Social media can help foster knowledge creation and knowledge management with tools and communities that make it easier to share knowledge. When people connect and collaborate online, that collaboration not only serves the instrumental goal of creating and sharing knowledge, but the process of collaboration itself builds trust and relationships among collaborators. Here are a few examples:

  • Delicious is a social bookmarking service that builds shared knowledge from the routine task of storing bookmarks for useful websites. Instead of storing a bookmark in your browser — where you may have trouble finding the folder you put it in, or find yourself unable to access a link because you’re using a different computer — you store your bookmarks on the web, labeling each bookmark with every keyword (“tag”) that might help you retrieve it later. Find new colleagues in child mental health by noticing who else is storing bookmarks with similar tags, or designate a tag (e.g. “uptakeTO”) that you and your colleagues will use to store bookmarks that you’ll all find useful. You can learn how to get started here.
  • Wikipedia is the best-known example of a wiki, which is a web site that can be collaboratively edited by many people. On Wikipedia, anyone can edit any article, but  it’s also possible to set up a wiki which is accessible to a smaller number of people, or where anyone can see it but only some people can edit it. For example, you could create a health resource where only clinicians can edit articles, but patients can still read them.
  • Kaboom! takes a more structured approach to knowledge sharing, by inviting parents to contribute to its database of playground locations and reviews.

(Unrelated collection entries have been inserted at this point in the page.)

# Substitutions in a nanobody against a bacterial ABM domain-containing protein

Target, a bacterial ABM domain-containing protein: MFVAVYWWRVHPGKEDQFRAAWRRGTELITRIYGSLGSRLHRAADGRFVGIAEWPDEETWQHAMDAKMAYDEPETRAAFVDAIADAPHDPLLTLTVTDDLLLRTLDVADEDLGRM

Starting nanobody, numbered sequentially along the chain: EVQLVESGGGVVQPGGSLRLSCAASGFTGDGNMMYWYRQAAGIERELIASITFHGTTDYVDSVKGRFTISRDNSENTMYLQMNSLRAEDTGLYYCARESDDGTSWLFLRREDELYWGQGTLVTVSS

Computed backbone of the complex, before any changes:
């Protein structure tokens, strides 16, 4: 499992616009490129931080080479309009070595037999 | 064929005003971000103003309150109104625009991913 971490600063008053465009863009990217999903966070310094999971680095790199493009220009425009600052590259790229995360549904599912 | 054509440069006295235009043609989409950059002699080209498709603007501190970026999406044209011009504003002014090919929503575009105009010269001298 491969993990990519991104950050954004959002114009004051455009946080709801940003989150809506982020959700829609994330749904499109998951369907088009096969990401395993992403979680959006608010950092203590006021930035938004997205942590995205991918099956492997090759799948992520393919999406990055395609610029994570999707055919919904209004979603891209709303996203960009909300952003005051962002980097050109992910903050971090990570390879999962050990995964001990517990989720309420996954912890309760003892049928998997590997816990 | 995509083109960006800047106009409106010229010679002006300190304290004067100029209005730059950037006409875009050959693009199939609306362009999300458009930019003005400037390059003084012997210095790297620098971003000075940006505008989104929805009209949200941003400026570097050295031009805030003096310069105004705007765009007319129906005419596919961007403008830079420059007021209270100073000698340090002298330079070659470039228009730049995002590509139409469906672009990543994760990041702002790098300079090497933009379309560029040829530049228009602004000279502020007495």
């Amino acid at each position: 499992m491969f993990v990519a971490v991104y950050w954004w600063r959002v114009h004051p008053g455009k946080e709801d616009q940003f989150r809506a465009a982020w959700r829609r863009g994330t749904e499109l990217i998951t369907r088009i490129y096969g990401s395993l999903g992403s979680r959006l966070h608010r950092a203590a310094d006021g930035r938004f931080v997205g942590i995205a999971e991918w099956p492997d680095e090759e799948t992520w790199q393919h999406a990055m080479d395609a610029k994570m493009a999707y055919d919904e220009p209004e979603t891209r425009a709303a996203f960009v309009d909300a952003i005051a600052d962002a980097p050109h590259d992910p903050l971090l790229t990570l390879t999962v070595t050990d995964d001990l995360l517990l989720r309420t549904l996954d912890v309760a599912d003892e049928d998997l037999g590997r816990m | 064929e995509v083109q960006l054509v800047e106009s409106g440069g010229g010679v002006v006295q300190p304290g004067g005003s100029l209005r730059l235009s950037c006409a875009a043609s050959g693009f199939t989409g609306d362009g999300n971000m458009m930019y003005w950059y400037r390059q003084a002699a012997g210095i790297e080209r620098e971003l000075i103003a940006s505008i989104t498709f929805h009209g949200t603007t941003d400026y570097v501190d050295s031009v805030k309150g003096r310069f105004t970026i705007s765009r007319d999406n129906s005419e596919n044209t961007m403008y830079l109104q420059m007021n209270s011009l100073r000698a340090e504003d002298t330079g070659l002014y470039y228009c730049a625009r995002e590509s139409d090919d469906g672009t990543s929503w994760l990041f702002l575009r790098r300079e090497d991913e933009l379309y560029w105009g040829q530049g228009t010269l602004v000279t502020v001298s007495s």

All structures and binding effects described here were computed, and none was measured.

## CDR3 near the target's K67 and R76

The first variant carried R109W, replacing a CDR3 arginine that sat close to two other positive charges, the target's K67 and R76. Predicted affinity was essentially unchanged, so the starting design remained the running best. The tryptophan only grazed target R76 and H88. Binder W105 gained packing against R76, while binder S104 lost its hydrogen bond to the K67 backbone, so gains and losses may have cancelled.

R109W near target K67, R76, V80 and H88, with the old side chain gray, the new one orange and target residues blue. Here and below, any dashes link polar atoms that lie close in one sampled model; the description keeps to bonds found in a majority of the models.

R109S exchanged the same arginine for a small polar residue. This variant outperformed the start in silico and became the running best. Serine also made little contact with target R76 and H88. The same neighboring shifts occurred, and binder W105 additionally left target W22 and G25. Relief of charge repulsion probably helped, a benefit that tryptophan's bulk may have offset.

More examples of social media with impact

In the introduction to my presentation and the ensuing panel, I covered a few other examples of social media projects that have had a concrete impact:

  • Katrina PeopleFinder was a volunteer-led effort to help hurricane survivors reunite with their family members, and to ensure that people could find information about the location and status of their family and friends. I kicked off my presentation with this example, which remains one of the outstanding examples of social media that had a concrete impact on the well-being of individuals and communities.
  • Social Actions is the service that lets bloggers and websites embed links to relevant volunteer and action opportunities.
  • The DailyKos ACLU wiki was the site that let volunteers assist in processing the high volume of data that the US government released on Guantanamo Bay prisoners.

So far, no word on whether my presentation has earned me the return of my deprecated body parts. If anyone at Sick Kids has my tonsils or adenoids in a jar of formaldehyde, I’ll settle for you posting some shots to Flickr.